(Records from a data collection)
────────────────────────────────────────
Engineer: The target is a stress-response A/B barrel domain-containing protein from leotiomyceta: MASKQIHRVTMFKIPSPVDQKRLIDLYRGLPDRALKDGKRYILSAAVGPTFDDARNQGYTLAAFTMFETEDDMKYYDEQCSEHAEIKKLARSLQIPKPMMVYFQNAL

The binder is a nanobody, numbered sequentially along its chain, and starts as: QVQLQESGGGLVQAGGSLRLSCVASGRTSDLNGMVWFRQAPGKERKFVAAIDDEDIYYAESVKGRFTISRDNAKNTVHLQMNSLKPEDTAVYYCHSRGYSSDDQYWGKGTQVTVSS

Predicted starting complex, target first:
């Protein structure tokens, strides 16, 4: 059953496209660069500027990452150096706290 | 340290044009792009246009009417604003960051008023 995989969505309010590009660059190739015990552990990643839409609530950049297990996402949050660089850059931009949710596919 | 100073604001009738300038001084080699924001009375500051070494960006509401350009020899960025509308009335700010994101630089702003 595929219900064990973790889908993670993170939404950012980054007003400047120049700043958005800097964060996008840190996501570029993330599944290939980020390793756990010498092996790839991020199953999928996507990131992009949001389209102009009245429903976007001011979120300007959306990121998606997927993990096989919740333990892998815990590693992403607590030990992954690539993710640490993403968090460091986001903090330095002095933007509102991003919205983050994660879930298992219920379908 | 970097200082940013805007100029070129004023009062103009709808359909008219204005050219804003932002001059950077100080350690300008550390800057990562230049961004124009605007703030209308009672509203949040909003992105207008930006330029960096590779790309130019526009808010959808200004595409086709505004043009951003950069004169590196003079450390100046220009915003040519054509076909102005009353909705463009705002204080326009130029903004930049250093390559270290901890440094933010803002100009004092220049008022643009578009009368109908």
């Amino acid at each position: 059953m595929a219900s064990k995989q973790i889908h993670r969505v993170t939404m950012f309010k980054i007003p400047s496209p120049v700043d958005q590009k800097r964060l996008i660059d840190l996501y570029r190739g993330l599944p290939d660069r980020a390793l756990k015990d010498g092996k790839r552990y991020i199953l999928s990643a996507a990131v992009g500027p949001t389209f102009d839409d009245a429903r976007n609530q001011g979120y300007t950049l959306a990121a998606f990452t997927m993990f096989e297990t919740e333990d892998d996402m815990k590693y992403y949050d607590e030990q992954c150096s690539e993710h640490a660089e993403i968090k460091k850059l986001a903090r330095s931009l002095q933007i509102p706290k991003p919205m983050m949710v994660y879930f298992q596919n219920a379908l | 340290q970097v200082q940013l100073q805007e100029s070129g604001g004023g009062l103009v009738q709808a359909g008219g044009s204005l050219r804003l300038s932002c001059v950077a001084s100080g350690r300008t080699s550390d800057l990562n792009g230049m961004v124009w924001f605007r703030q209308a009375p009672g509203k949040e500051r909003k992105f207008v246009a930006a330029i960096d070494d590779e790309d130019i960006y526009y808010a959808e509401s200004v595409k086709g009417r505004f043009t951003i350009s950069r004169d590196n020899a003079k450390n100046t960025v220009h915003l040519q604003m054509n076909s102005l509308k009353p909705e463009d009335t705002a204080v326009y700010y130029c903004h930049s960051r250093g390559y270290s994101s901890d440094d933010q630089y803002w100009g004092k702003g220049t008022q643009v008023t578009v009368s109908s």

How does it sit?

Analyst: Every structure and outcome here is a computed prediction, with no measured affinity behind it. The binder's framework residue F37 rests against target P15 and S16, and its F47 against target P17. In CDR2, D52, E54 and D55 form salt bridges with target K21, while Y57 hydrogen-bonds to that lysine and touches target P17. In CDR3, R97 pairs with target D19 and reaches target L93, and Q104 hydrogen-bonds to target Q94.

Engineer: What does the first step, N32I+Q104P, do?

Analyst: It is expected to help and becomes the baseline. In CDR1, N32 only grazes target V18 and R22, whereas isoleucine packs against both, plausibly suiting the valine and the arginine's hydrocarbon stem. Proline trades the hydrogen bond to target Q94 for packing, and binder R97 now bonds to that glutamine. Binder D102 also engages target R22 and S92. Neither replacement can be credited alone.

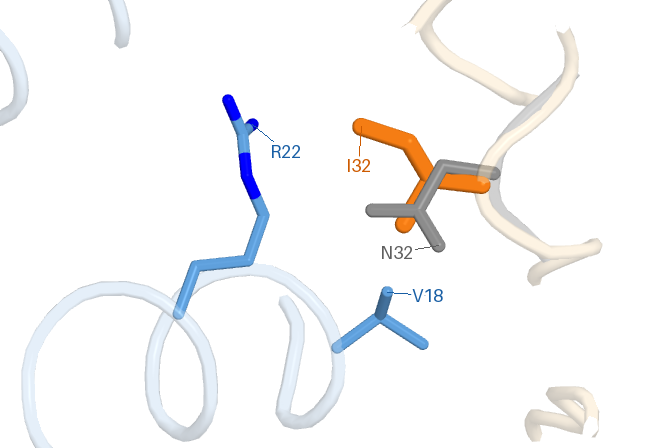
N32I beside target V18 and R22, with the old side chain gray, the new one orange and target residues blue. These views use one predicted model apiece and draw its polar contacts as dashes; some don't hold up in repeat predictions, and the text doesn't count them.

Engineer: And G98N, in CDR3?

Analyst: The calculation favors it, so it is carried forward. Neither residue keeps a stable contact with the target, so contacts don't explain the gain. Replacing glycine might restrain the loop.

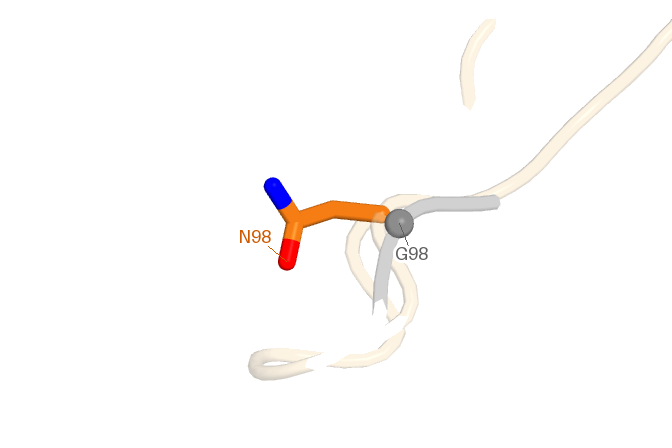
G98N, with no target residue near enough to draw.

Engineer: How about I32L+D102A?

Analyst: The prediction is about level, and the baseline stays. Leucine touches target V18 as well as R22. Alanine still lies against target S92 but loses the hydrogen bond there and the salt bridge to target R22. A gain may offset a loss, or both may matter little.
────────────────────────────────────────
Aim of the task
Your answer must be the data above, copied exactly from its first line through the line containing "Predicted starting complex, target", and nothing more.

Your solution
Engineer: The target is a stress-response A/B barrel domain-containing protein from leotiomyceta: MASKQIHRVTMFKIPSPVDQKRLIDLYRGLPDRALKDGKRYILSAAVGPTFDDARNQGYTLAAFTMFETEDDMKYYDEQCSEHAEIKKLARSLQIPKPMMVYFQNAL

The binder is a nanobody, numbered sequentially along its chain, and starts as: QVQLQESGGGLVQAGGSLRLSCVASGRTSDLNGMVWFRQAPGKERKFVAAIDDEDIYYAESVKGRFTISRDNAKNTVHLQMNSLKPEDTAVYYCHSRGYSSDDQYWGKGTQVTVSS

Predicted starting complex, target first:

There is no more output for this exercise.